WHAT THE TASK REQUIRES:
Copy the data from the line that contains "Tyr59 to Thr beside target Asn15." to its last line, exactly, including both of those lines and leaving out everything before.

DATA EXTRACTS:
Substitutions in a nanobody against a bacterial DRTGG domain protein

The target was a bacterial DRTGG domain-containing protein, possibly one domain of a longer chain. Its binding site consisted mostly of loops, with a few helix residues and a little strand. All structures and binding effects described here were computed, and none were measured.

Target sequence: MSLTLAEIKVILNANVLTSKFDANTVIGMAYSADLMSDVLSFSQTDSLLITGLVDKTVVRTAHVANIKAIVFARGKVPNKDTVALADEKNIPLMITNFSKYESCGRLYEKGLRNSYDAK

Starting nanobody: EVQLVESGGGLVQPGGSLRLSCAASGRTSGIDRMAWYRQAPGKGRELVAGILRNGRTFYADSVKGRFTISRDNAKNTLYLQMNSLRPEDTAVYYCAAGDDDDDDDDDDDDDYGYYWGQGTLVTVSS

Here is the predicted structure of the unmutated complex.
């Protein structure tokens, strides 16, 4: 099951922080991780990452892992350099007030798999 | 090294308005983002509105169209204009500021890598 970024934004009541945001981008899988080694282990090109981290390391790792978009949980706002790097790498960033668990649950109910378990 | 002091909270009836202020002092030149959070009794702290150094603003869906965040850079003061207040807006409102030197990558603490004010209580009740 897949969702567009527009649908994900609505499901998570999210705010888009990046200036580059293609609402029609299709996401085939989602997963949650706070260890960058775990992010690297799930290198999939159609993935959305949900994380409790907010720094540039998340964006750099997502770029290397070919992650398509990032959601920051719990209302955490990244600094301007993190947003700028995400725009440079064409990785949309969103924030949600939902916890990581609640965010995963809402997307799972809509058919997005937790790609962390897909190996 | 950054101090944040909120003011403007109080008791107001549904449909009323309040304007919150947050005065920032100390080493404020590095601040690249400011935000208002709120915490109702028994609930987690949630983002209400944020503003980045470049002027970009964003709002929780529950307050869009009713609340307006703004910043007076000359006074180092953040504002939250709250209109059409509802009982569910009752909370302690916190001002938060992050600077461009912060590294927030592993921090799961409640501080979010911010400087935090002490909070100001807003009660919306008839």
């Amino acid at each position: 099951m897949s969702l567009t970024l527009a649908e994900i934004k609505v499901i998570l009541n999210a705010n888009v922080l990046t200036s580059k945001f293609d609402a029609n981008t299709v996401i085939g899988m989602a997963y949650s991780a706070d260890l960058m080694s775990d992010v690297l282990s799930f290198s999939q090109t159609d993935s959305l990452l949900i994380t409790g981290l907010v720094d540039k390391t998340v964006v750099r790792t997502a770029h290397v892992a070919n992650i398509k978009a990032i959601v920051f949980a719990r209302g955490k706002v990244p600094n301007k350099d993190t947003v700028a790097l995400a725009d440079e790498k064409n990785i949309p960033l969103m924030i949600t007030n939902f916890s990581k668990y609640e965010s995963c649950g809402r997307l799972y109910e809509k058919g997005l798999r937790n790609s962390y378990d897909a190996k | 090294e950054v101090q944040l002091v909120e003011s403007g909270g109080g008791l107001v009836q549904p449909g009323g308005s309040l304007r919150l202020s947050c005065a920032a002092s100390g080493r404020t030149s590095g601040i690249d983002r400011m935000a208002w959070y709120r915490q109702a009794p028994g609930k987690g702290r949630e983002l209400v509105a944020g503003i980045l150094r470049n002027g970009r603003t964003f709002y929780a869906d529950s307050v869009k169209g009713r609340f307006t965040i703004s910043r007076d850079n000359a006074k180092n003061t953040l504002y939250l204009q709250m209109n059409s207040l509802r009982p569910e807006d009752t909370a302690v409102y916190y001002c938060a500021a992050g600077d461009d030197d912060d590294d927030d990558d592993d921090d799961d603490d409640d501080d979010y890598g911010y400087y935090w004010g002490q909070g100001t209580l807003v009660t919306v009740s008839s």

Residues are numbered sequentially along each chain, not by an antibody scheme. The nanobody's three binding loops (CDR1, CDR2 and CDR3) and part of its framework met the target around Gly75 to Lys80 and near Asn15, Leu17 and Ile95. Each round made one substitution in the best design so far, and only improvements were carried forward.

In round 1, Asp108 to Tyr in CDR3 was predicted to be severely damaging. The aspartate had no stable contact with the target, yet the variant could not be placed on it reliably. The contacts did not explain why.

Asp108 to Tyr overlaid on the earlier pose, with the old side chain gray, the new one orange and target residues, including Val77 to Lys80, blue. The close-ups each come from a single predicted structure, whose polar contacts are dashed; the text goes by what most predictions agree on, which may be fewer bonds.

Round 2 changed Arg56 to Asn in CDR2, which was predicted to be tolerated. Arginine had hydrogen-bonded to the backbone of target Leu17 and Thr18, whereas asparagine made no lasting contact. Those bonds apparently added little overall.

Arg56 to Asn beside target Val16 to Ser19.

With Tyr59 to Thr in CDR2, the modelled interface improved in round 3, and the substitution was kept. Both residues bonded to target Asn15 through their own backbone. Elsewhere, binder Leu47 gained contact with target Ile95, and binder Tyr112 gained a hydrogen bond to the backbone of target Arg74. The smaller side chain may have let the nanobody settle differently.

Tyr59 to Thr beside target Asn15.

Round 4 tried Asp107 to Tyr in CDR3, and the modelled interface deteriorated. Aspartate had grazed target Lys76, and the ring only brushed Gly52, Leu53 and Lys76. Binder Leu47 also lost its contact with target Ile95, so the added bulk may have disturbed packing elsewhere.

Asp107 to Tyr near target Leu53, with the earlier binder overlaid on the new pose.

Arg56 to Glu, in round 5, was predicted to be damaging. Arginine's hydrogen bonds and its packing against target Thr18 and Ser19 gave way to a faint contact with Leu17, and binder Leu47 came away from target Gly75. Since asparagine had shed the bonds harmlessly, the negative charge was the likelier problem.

ANSWER AREA:
Tyr59 to Thr beside target Asn15.

Round 4 tried Asp107 to Tyr in CDR3, and the modelled interface deteriorated. Aspartate had grazed target Lys76, and the ring only brushed Gly52, Leu53 and Lys76. Binder Leu47 also lost its contact with target Ile95, so the added bulk may have disturbed packing elsewhere.

Asp107 to Tyr near target Leu53, with the earlier binder overlaid on the new pose.

Arg56 to Glu, in round 5, was predicted to be damaging. Arginine's hydrogen bonds and its packing against target Thr18 and Ser19 gave way to a faint contact with Leu17, and binder Leu47 came away from target Gly75. Since asparagine had shed the bonds harmlessly, the negative charge was the likelier problem.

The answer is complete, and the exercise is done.